----- Supplied entries -----
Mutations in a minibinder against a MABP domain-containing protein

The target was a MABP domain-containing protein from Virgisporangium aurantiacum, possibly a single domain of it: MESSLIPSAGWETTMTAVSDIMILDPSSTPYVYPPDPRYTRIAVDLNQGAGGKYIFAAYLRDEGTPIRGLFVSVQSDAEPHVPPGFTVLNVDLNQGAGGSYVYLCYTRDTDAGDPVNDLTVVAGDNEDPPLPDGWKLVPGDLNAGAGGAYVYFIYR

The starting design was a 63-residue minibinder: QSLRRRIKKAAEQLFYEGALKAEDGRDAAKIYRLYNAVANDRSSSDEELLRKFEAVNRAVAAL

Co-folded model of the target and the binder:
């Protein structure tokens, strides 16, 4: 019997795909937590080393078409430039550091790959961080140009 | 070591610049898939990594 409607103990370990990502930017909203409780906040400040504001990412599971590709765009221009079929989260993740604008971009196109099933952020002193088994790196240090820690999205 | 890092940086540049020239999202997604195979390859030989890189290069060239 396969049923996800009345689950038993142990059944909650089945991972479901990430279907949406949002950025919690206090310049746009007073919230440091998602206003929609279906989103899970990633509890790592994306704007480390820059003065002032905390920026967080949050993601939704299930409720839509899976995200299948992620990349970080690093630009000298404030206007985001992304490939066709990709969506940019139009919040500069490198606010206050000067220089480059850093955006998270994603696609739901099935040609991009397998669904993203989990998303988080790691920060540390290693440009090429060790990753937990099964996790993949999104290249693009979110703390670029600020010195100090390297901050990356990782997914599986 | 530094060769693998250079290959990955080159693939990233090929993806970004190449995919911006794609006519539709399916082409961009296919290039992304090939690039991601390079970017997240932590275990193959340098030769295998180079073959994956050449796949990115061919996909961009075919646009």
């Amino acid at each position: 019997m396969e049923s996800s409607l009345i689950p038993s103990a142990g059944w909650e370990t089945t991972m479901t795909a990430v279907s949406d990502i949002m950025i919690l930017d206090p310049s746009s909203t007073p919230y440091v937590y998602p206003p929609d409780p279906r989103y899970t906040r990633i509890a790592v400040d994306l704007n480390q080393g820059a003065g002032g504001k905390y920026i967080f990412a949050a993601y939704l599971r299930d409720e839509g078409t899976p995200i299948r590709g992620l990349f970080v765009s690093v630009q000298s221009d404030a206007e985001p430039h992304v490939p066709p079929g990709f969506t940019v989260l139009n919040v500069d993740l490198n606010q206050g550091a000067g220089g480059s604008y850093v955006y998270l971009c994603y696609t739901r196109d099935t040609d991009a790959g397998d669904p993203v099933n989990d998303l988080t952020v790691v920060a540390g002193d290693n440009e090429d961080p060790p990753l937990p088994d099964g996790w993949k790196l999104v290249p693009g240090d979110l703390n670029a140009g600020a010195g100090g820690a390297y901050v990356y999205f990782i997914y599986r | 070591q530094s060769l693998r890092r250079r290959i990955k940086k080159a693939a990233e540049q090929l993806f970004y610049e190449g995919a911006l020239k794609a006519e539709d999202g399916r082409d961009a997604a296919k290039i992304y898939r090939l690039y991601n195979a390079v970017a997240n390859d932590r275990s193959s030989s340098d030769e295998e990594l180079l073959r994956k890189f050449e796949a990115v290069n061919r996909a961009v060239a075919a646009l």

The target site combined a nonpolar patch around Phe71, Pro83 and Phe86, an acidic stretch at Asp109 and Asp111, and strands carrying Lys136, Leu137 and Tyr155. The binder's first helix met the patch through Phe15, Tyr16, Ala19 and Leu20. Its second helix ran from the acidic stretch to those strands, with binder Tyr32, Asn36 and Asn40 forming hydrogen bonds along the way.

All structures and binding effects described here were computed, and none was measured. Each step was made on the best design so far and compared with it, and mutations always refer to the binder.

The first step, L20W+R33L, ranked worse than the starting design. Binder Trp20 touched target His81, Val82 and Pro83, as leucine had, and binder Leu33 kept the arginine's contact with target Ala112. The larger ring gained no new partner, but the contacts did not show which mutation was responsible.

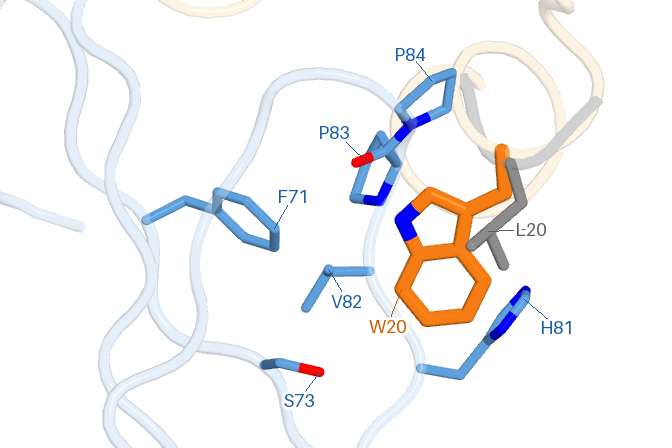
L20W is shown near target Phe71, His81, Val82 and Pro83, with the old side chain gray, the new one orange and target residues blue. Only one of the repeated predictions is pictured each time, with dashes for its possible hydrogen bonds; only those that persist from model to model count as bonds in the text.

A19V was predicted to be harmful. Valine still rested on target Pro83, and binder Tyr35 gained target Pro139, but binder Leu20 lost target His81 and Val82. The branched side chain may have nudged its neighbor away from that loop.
-----
Copy the lines above exactly, beginning at the line that has "The target was" and stopping after the line that has "Co-folded model of", and omit the rest.

▶ **Result below**
The target was a MABP domain-containing protein from Virgisporangium aurantiacum, possibly a single domain of it: MESSLIPSAGWETTMTAVSDIMILDPSSTPYVYPPDPRYTRIAVDLNQGAGGKYIFAAYLRDEGTPIRGLFVSVQSDAEPHVPPGFTVLNVDLNQGAGGSYVYLCYTRDTDAGDPVNDLTVVAGDNEDPPLPDGWKLVPGDLNAGAGGAYVYFIYR

The starting design was a 63-residue minibinder: QSLRRRIKKAAEQLFYEGALKAEDGRDAAKIYRLYNAVANDRSSSDEELLRKFEAVNRAVAAL

Co-folded model of the target and the binder:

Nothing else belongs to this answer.